1. A recognition unit that recognizes the company's product information, Based on the information recognized by the aforementioned recognition unit, the acquisition unit crawls publicly available information of each local government and obtains bidding project data. Based on the data acquired by the aforementioned acquisition unit, an extraction unit extracts projects that the company can propose, For the cases extracted by the aforementioned extraction unit, the coordination unit organizes the proposed content, coordinates with the relevant departments, and performs cost estimations. The system includes a creation unit that, based on the proposal content organized by the aforementioned adjustment unit, records the proposal content in a format specified for each bidding project and creates a response document. A system characterized by the following features.

2. The proposal includes sections for describing strengths, differentiation from competitors, conditions, and achievements that support the proposal, depending on the content. The system according to feature 1.

3. It includes a presentation unit that creates presentation materials and talk scripts, and delivers the presentation as needed. The system according to feature 1.

4. We have an analysis department that examines the reasons for success and failure based on the bidding results and uses that information to improve future strategies. The system according to feature 1.

5. The aforementioned recognition unit, The system estimates the user's emotions and adjusts the accuracy of product information recognition based on the estimated user emotions. The system according to feature 1.

6. The aforementioned recognition unit, When recognizing product information, we improve recognition accuracy by referring to the history of past proposals and specifications. The system according to feature 1.

7. The aforementioned recognition unit, When recognizing product information, referencing product information from different industries broadens the scope of understanding. The system according to feature 1.

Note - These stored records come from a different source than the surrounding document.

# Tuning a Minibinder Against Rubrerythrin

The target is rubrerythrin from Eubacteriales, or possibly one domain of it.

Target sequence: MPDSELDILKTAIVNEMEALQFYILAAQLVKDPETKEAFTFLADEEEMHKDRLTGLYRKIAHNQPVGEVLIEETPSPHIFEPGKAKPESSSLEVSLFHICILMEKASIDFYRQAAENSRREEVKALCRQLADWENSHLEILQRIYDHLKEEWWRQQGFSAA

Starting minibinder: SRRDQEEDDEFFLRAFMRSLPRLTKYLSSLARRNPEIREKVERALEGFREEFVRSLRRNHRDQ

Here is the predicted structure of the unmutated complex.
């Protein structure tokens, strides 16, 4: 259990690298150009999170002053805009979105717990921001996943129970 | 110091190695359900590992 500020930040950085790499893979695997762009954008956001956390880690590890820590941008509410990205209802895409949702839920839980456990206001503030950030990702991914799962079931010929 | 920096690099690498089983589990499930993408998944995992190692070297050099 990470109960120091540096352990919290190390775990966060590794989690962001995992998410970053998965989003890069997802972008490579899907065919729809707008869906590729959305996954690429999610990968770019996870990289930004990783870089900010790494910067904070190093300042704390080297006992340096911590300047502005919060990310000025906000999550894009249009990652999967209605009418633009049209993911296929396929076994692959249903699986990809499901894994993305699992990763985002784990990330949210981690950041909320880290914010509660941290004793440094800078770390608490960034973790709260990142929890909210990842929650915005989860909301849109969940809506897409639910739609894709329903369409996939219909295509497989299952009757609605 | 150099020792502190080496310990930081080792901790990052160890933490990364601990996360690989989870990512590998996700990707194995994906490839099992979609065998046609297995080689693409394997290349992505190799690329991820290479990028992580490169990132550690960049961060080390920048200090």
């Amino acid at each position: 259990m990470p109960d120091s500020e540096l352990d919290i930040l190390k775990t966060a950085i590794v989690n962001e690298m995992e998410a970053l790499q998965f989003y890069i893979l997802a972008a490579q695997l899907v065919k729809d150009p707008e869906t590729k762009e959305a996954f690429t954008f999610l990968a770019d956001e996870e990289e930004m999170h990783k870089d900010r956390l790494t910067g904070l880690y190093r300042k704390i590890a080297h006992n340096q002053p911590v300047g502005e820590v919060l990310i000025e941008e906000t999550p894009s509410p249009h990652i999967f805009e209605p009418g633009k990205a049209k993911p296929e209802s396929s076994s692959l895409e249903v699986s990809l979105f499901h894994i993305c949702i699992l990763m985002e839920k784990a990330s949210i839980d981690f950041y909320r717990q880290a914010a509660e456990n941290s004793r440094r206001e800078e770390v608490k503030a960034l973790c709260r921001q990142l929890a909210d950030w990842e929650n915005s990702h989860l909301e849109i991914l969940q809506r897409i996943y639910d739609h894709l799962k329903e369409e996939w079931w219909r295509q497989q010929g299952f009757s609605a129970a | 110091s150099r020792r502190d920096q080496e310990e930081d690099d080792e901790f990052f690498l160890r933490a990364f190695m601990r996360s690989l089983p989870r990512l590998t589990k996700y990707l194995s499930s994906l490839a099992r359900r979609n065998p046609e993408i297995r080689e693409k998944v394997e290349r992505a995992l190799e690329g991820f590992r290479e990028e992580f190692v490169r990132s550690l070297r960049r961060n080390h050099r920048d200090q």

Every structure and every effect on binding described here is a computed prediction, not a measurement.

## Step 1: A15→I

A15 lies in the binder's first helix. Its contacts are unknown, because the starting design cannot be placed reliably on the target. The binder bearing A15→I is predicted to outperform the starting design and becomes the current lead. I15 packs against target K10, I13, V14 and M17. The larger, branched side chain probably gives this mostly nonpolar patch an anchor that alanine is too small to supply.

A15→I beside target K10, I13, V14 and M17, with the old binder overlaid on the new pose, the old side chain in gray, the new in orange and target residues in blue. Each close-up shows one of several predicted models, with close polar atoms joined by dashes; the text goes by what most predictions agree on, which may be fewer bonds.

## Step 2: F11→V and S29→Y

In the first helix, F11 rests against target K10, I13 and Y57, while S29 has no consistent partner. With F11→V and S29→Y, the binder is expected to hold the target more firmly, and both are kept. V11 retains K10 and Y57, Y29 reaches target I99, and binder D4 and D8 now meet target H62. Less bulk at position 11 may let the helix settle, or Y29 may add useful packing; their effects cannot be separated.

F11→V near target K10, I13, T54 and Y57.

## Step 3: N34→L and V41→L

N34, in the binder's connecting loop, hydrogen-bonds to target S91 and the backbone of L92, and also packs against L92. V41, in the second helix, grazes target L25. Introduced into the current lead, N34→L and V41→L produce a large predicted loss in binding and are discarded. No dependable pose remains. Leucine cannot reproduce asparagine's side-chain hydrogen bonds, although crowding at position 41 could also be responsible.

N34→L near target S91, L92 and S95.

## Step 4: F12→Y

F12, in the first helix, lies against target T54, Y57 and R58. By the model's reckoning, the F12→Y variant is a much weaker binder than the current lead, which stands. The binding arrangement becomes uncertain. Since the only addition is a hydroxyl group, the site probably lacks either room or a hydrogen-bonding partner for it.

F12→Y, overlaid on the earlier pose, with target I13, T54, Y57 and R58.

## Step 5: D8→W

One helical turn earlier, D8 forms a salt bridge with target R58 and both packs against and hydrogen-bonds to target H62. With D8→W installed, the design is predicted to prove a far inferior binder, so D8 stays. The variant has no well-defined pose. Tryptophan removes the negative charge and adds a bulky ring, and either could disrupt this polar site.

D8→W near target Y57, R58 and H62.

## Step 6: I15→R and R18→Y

8. The aforementioned recognition unit, It estimates the user's emotions and determines the priority of product information to recognize based on the estimated user emotions. The system according to feature 1.

9. The aforementioned recognition unit, When recognizing product information, the system prioritizes recognizing highly relevant information by considering the user's geographical location. The system according to feature 1.

10. The aforementioned recognition unit, When recognizing product information, the system analyzes the user's social media activity and identifies relevant information. The system according to feature 1.